Pie Crust - No Wheat Involved!

When people find out that I've decided to try going wheat-free in my family's diet, they are shocked not realizing that it is relatively easy to incorporate into your lifestyle and can be done gradually. If you like to work in the kitchen, it is a new level of challenge and actually wakes up your creativity as you reinvent favorite recipes. People also forget that it is only wheat you are omitting and that butter, sugar (depending on your personal diet needs), and most everything else is still in place. It can also stretch your grocery money a bit further as you will no longer want to purchase boxed cookies, cake mixes, and prepackaged fast food items.

As I said, however, my suggestion is you read about making this change, search the Internet and browse the recipes, and ponder how and if you can make a change like this. My free time on the computer, yesterday, was Googling my favorite cookie/bread recipes but prefacing the search line with 'gluten-free'. I came up with a substitute on every search!
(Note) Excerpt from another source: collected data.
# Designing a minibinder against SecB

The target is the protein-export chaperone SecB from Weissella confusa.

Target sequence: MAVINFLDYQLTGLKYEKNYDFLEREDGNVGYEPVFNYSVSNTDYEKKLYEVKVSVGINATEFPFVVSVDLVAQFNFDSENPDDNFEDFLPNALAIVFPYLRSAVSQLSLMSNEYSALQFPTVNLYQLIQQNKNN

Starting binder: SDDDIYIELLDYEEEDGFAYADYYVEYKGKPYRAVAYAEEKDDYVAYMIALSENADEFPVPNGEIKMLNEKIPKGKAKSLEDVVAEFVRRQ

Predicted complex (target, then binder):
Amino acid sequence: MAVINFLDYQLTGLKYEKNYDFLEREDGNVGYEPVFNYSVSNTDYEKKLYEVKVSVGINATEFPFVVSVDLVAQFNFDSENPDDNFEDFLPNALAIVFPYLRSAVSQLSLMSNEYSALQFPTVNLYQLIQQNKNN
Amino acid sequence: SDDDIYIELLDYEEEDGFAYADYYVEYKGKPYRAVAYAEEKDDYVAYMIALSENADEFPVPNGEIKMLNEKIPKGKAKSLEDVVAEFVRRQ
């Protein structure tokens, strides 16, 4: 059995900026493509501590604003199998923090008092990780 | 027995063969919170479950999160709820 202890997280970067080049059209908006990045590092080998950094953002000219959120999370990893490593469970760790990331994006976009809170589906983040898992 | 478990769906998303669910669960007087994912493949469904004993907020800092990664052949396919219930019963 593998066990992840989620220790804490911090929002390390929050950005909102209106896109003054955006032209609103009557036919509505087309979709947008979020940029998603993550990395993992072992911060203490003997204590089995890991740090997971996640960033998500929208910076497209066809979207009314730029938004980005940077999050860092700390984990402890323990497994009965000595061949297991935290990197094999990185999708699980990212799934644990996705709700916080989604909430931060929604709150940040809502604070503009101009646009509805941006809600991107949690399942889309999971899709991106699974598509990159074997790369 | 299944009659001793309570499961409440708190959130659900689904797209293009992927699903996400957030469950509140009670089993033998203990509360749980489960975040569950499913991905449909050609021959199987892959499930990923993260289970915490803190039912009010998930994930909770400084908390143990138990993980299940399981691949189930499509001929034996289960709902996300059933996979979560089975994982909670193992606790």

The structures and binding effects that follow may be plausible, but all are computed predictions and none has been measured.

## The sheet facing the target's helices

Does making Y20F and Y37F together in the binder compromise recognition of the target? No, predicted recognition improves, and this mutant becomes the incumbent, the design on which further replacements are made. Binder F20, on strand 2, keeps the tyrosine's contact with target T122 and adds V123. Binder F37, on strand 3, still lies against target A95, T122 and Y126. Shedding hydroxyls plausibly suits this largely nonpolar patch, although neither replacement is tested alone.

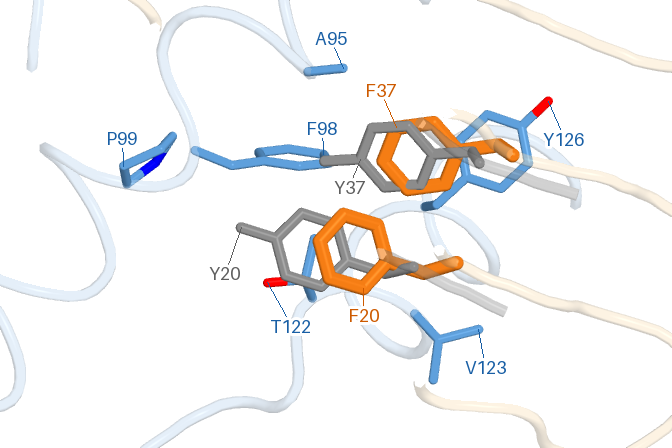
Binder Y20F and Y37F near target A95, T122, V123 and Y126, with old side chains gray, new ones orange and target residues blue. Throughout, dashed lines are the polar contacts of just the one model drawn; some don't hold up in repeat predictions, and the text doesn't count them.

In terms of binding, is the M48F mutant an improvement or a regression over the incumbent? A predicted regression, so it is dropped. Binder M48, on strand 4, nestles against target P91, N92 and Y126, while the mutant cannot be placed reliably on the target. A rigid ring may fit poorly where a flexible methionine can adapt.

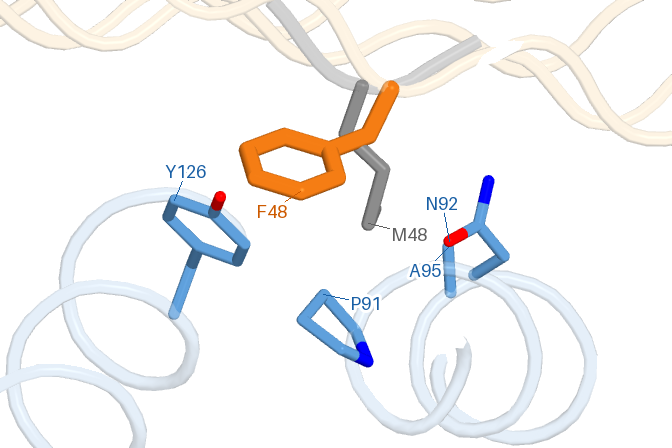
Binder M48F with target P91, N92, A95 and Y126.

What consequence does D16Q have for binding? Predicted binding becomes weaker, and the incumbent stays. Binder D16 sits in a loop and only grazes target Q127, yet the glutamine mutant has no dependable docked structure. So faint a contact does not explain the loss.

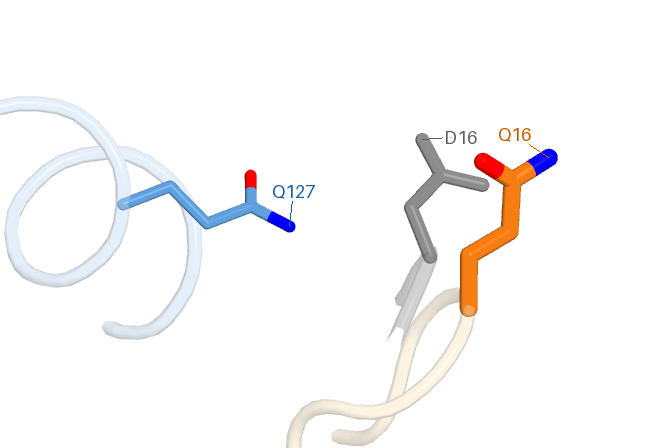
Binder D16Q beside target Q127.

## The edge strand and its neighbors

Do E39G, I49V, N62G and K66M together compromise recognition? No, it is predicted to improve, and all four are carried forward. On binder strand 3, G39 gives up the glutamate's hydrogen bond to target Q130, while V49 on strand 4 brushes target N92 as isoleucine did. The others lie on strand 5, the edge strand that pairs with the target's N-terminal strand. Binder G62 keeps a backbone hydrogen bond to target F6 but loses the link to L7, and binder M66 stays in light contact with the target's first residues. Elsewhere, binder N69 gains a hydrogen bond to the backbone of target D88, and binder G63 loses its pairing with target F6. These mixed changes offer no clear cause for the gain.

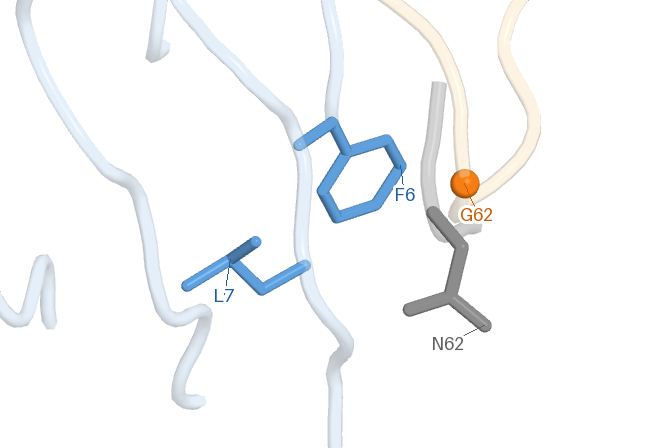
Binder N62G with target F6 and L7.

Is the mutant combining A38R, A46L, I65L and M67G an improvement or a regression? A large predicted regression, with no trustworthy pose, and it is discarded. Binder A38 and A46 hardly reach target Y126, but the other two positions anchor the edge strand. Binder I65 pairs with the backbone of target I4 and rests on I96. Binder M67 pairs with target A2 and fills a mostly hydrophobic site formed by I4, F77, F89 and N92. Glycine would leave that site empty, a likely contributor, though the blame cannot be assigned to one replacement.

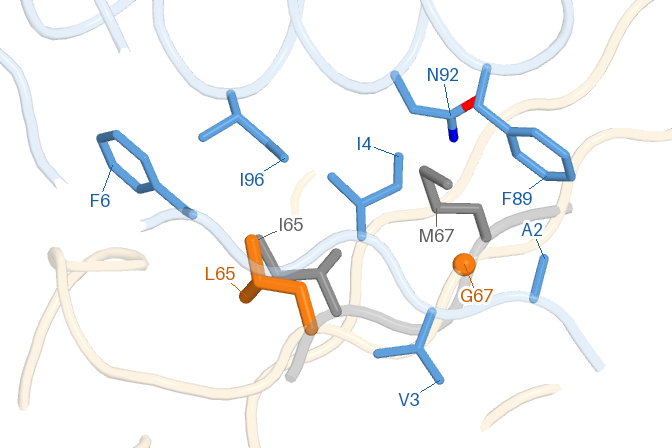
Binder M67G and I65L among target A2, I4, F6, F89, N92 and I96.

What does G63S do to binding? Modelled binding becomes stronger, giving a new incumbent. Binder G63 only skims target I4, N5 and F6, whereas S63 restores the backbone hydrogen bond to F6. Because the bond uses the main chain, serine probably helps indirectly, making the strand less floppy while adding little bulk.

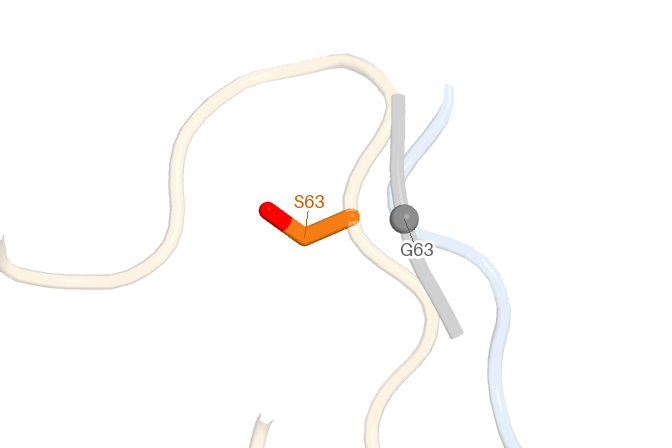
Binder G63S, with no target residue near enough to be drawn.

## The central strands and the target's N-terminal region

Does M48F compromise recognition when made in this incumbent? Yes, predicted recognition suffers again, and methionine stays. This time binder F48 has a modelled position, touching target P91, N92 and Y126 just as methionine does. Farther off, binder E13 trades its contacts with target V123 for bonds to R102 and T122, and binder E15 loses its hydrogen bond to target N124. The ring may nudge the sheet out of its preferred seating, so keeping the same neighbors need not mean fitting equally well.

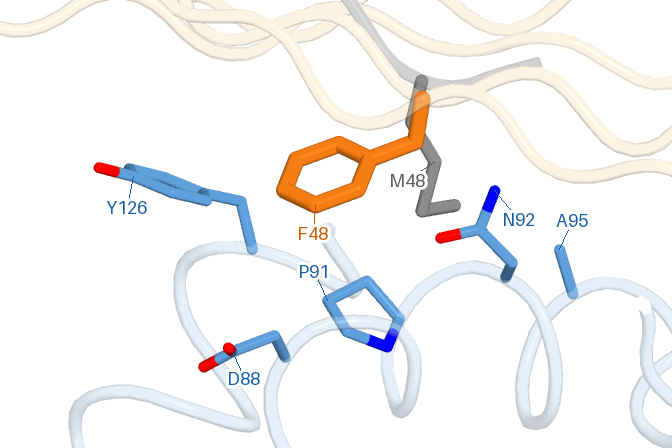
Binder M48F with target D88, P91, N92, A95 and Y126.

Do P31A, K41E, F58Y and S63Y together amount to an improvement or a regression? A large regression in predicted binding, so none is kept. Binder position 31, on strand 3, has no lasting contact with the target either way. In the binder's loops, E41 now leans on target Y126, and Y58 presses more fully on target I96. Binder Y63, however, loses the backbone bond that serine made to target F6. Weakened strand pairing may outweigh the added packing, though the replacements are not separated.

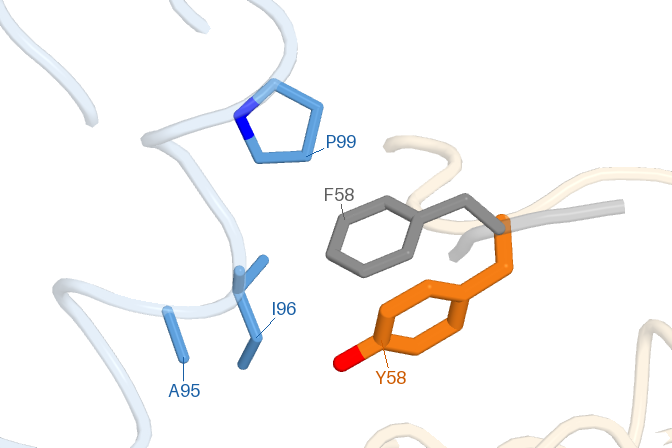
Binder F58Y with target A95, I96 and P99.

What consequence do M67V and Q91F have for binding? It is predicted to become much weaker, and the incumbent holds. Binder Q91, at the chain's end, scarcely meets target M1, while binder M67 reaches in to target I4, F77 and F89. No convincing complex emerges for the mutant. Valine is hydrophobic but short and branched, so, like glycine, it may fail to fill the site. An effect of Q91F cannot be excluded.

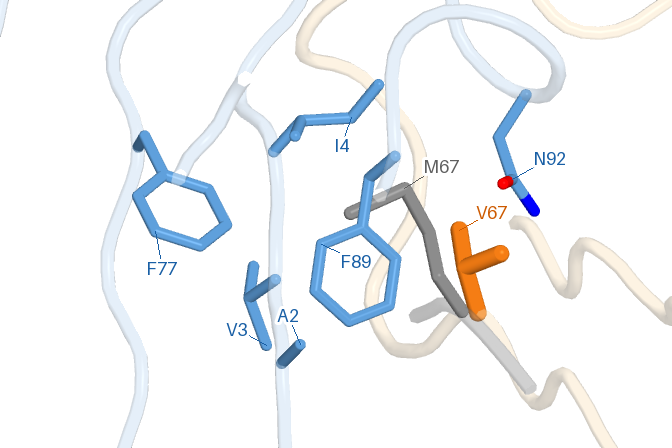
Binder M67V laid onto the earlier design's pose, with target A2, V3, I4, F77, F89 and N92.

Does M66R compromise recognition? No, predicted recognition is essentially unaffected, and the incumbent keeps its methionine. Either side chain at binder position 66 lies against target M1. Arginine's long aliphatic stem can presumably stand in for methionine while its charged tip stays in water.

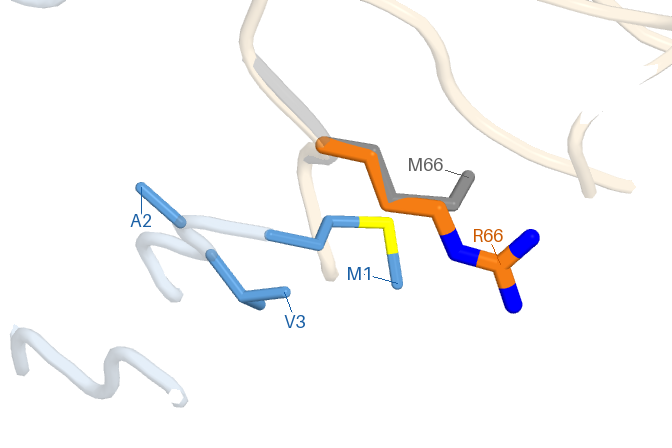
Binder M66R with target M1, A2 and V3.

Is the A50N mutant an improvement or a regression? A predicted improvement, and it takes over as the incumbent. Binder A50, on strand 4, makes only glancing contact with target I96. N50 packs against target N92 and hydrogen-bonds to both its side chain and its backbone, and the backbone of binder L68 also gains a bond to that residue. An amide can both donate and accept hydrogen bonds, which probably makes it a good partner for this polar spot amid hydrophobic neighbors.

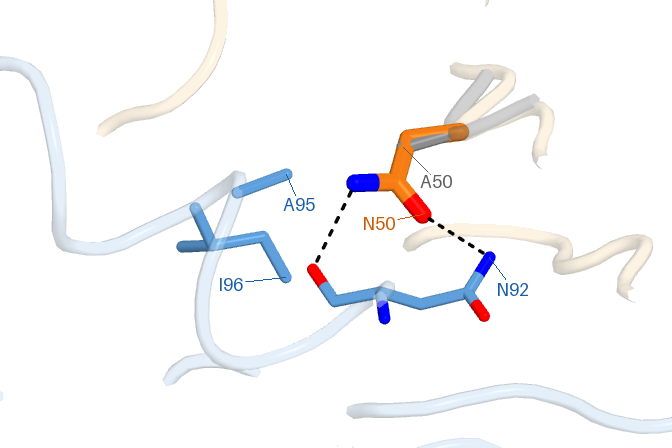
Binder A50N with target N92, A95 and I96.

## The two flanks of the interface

Over the weekend, I made a lemon custard pie to treat my family. I found a recipe that used cornstarch for the thickener and my real change was the pie crust. Wanted to share it with you as it smelled amazing while it was baking and tasted like extra-good graham cracker crumb crust.

Gluten-Free Nut Crumb Crust
1 cup ground almonds
1 cup ground golden flax seed
1 teaspoon vanilla extract
1/4 cup granulated sugar
1 stick butter, melted and slightly cooled

Place all the ingredients in a mixing bowl and mix well. Press the crust into a pie pan (8"-9" size).

If you need a prebaked pie crust, bake for 15 minutes in a preheated 350 degree oven until crust is set and golden. Fill with your favorite custard or non-baked filling.

If you want to bake a filling in the crust, prebake for approximately 10 minutes, cool a bit, add your filling and bake according to your recipe.